DONALD TRUMP

Trump to Kick Off NYC Veterans Day Parade, Offer Tribute

After his remarks, the president will lay a wreath at the Eternal Light memorial in Madison Square Park

President Donald Trump has accepted an invitation to kick off the New York City Veterans Day Parade next week.

United War Veterans Council Chairman Douglas McGowan and the White House said on Wednesday that Trump will offer a tribute to veterans at the opening ceremony of Monday's 100th annual parade. While presidents have always been invited to the parade, McGowan said that, as far as he knows, Trump is the first to accept.

After his remarks, the president will lay a wreath at the Eternal Light memorial in Madison Square Park, White House spokesman Judd Deere said.

Security plans are in development, city officials said. There has been talk Rockefeller Center and Fifth Avenue could be closed to cars during the president's visit, but Mayor de Blasio called that talk premature. He also described Trump's visit as "unusual" in an open-air setting like the parade route, given the security challenges, but added, this is not about Trump but the vets.

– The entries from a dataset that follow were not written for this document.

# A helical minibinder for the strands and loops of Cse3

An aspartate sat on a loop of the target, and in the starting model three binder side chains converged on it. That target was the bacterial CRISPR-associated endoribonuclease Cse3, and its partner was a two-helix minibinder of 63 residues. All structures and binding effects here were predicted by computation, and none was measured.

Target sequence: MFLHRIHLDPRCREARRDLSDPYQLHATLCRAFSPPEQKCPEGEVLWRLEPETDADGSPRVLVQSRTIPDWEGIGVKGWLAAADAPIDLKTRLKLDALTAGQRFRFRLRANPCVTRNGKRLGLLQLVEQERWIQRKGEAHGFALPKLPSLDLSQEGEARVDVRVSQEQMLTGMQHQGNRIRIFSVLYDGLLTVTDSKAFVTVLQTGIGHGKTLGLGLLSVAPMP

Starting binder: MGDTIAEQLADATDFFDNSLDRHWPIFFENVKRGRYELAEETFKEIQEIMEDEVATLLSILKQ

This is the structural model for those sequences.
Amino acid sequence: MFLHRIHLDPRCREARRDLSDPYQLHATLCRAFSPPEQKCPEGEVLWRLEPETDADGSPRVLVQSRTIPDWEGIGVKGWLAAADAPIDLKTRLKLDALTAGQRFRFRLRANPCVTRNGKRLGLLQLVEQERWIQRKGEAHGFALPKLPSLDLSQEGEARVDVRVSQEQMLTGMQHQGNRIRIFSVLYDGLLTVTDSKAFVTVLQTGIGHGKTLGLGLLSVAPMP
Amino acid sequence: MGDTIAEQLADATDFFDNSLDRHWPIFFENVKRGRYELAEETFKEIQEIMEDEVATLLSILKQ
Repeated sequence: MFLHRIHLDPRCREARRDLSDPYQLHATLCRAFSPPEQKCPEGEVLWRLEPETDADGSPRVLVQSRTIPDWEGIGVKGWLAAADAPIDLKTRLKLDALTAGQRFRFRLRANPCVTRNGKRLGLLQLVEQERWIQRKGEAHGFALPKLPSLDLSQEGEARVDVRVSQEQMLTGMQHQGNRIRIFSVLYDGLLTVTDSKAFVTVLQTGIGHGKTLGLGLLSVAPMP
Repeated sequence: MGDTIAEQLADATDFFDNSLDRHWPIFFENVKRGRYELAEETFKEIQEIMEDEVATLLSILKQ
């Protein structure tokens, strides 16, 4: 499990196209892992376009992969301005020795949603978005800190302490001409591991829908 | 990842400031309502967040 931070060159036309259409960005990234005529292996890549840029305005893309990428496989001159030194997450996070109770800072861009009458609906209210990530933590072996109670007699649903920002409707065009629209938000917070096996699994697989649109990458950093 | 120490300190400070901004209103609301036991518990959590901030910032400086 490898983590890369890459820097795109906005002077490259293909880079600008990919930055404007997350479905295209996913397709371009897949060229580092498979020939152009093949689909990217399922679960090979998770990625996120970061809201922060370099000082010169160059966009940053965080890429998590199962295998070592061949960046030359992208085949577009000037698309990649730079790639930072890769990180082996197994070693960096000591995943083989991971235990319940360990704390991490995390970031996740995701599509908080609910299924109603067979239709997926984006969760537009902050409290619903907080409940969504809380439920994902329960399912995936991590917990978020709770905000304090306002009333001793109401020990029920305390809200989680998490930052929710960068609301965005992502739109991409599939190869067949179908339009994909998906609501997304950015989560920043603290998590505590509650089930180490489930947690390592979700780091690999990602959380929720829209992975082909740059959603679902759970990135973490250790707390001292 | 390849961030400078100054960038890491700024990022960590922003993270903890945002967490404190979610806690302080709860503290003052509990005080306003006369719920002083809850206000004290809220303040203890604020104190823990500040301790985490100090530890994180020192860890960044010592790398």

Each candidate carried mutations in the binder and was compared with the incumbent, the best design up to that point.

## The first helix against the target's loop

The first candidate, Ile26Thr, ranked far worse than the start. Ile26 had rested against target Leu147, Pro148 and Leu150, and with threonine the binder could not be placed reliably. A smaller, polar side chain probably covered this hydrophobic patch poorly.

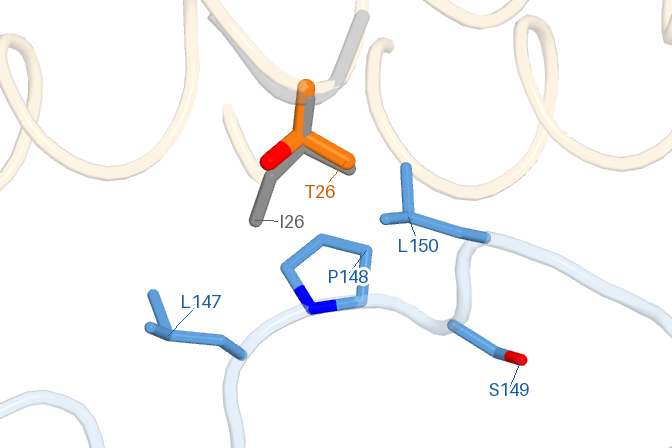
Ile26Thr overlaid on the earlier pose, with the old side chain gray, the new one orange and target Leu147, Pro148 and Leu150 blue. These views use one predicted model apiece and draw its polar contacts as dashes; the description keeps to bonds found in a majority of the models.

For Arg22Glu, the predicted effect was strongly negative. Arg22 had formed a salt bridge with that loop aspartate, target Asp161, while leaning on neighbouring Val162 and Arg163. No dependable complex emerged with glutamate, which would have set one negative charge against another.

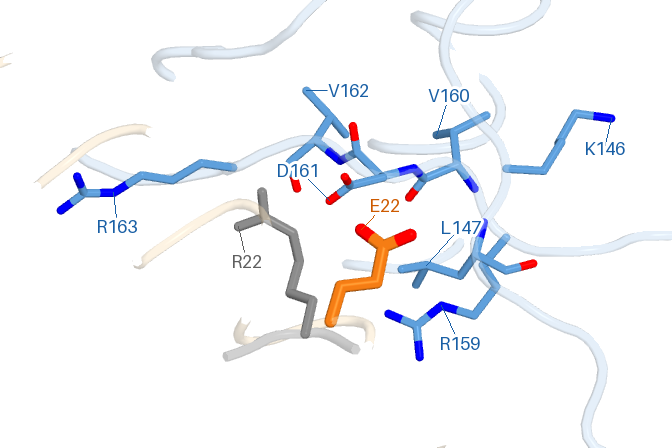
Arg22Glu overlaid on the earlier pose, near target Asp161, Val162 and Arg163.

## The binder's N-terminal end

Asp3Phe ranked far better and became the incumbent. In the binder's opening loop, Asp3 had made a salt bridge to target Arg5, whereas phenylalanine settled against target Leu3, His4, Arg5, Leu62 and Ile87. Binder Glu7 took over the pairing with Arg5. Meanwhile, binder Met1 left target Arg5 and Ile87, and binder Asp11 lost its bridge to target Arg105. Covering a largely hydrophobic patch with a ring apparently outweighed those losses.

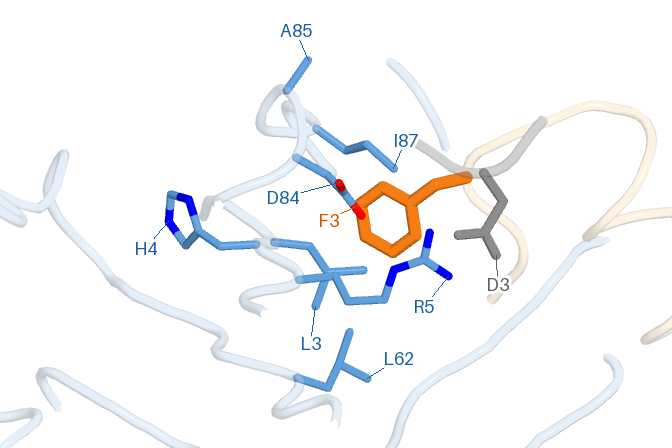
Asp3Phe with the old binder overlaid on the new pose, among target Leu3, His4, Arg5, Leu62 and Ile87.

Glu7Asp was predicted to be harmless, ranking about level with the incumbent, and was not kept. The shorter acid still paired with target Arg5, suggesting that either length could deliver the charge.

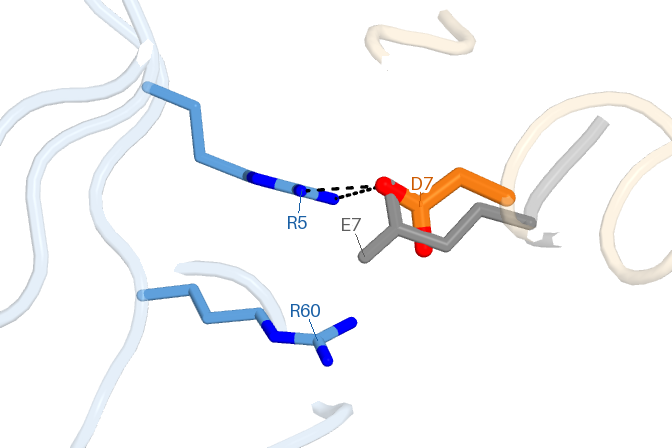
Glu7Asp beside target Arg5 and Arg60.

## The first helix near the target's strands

Trump, who is deeply unpopular in his hometown of New York, has been a longtime promoter of the parade.

During the 1990s, he pledged a donation of $200,000 and offered to raise money from friends in exchange for being named the parade's grand marshal, The New York Times reported at the time. He also donated toward the creation of the city's Vietnam Veterans Memorial.

"This is a day when we put politics aside to focus on honoring our veterans, and to re-commit ourselves as a community to providing them with the services they have earned, the services they deserve and, for many, the services they were denied," McGowan said in a statement.

The announcement comes just days after news broke that the Republican president, who was born in Queens, has officially changed his residency to Florida, where he owns several properties, including the Mar-a-Lago club, where he spends many winter weekends.

More than 25,000 parade participants including veterans, active duty military personnel and their supporters are expected to march along Fifth Avenue.

At last year's parade, marching bands played patriotic songs and onlookers waved American flags. That parade commemorated the 100th anniversary of the end of World War I.